Other federal agencies hosting booths included the Department of Justice, the D.C. Office of the U.S. Attorney, the Department of Energy, the U.S. Census Bureau, the Department of Defense’s Office of the U.S. Armed Forces, and the U.S. Coast Guard.
“If you go back 40 years, not only would these agencies not be there at the festival but we were not welcome to work at these agencies,” said Bernie Delia, president of the Capital Pride board and a Justice Department attorney.
“And these agencies are here also because their individual employees who are LGBT have made their presence known,” he said. “We have made tremendous advances.”
Nearly all of the booths hosted by the federal government agencies were staffed by members of LGBT agency employee groups. The CIA booth, for example, which distributed employee recruitment literature, was staffed by members of the Agency Network of Gay, Lesbian, Bisexual, and Transgender Employees (ANGLE), an officially recognized CIA employees group.
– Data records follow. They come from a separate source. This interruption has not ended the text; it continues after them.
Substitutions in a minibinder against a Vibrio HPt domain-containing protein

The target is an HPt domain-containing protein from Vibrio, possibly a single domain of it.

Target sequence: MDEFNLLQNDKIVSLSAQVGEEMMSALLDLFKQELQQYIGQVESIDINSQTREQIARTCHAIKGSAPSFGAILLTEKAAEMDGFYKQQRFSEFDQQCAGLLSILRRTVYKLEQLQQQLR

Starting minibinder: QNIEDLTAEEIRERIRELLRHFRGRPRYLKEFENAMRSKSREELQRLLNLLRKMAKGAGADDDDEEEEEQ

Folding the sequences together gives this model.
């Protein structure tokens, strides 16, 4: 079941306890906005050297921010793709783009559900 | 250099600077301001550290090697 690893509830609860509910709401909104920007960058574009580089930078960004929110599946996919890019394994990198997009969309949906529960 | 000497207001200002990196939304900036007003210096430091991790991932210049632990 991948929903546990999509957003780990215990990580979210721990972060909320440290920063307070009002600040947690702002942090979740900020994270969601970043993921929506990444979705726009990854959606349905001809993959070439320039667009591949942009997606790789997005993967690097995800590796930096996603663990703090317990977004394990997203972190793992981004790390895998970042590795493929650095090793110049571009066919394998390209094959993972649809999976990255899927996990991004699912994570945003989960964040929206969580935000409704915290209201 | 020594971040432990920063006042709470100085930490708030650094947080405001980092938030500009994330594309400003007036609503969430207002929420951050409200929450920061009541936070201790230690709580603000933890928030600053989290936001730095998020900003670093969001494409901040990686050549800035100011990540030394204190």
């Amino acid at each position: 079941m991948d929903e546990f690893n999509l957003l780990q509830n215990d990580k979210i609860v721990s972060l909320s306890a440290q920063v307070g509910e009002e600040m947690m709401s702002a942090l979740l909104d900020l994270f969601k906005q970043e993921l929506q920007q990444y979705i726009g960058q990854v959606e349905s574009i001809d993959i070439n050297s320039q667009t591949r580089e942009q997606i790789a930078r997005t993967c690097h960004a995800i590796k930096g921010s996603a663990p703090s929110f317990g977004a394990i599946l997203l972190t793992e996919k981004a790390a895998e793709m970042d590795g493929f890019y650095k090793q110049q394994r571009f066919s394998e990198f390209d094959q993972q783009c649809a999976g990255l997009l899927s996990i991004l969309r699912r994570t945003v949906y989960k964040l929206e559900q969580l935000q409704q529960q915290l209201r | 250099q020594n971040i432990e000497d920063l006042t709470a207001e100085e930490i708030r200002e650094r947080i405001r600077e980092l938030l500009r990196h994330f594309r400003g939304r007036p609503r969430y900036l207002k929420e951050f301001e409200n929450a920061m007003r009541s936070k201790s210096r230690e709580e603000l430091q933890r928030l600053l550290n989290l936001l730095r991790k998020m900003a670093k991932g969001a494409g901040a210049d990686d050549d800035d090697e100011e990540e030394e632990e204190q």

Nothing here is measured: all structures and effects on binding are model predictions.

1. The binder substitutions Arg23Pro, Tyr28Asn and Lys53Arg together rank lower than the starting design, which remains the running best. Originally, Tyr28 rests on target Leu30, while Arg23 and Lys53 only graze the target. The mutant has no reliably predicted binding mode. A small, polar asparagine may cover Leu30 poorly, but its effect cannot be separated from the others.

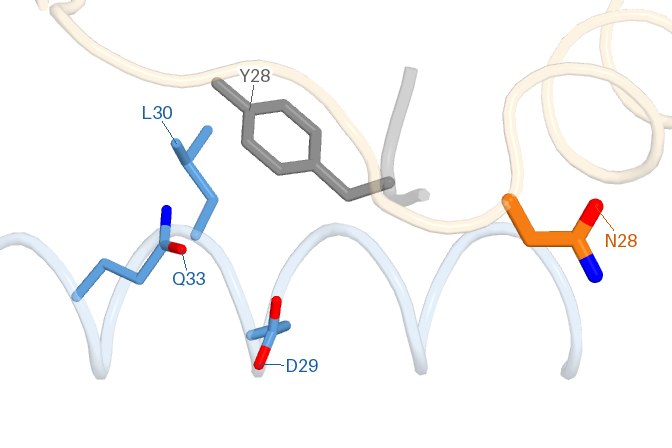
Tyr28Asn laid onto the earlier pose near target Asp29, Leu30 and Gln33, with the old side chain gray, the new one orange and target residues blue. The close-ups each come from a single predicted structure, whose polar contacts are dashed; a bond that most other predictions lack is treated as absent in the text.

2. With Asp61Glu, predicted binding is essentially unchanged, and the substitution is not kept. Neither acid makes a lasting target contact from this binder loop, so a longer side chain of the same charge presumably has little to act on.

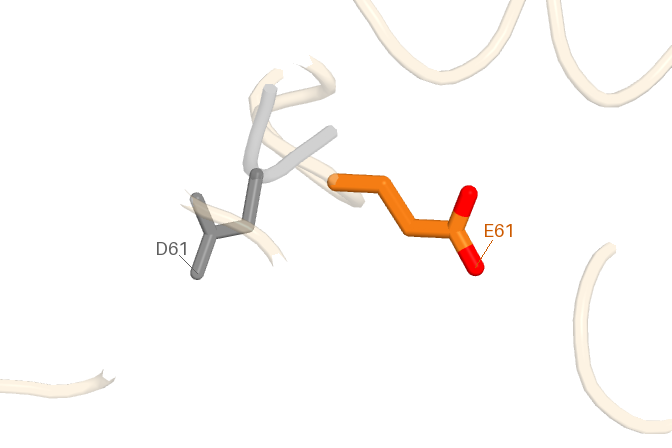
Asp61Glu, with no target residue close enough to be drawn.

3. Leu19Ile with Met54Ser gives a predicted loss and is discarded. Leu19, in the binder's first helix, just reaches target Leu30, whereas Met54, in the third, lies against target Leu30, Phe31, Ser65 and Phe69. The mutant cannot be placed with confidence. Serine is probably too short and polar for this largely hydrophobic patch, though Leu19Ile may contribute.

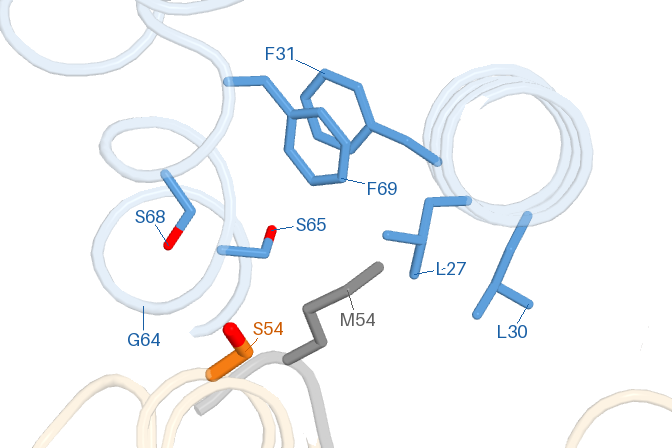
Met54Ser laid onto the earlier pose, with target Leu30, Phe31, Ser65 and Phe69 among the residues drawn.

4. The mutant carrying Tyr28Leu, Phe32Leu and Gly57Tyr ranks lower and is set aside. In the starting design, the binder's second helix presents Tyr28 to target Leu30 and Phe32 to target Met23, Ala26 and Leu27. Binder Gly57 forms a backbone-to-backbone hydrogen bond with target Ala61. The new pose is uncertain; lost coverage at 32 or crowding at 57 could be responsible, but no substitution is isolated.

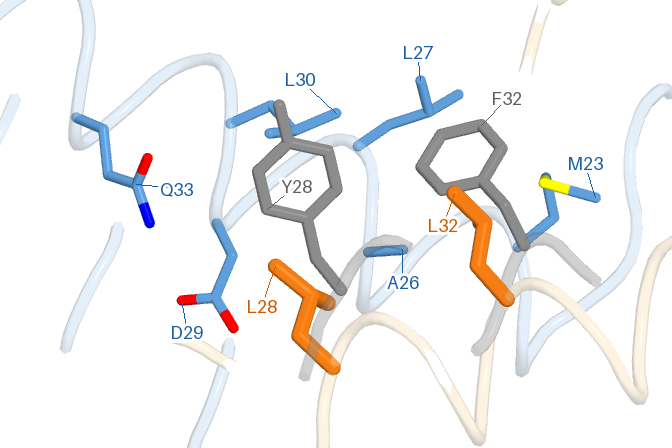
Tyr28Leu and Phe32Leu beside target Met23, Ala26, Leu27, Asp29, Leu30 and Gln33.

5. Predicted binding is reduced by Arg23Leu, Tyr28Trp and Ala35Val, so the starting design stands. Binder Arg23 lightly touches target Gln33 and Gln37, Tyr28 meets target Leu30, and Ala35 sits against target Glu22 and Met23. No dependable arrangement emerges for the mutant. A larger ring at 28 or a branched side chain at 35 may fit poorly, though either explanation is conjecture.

“We’re happy to be here,” said one ANGLE member who asked not to be identified because the CIA requires advance clearance for its employees to be quoted in the media.
Delia said this year’s festival included a total of 276 organizations, local or federal government agencies, and large and small businesses that hosted booths. A list of the booths released by Capital Pride shows they reflect of wide and diverse array of LGBT and LGBT supportive groups, corporations, and local and federal government agencies, and faith-based organizations.
Employees of a number of prominent corporations and hospitality companies such as the Hilton Hotels, Lockheed Martin, Boeing, and Kaiser Permanente chatted with festival goers about their products and services.
A wide range of nonprofit, cause-oriented groups were also present in booths set up on Pennsylvania Avenue, N.W. near the U.S. Capitol, where the festival was located. Among them was Habitat for Humanity, People for the Ethical Treatment of Animals (PETA), and the Nature Conservancy.
At the U.S. Coast Guard booth, Petty Officer First Class Michael Subra, who, along with about a half dozen other Coast Guard members staffing the booth, wore his uniform, greeted a steady flow of festival goers who approached the booth.
To the surprise of many of them, Subra informed them he was assigned to the Coast Guard’s recruiting office in downtown D.C. and asked those he greeted if they were interested in joining the Coast Guard.
“Wow, I’m amazed you’re asking that question,” said one young man.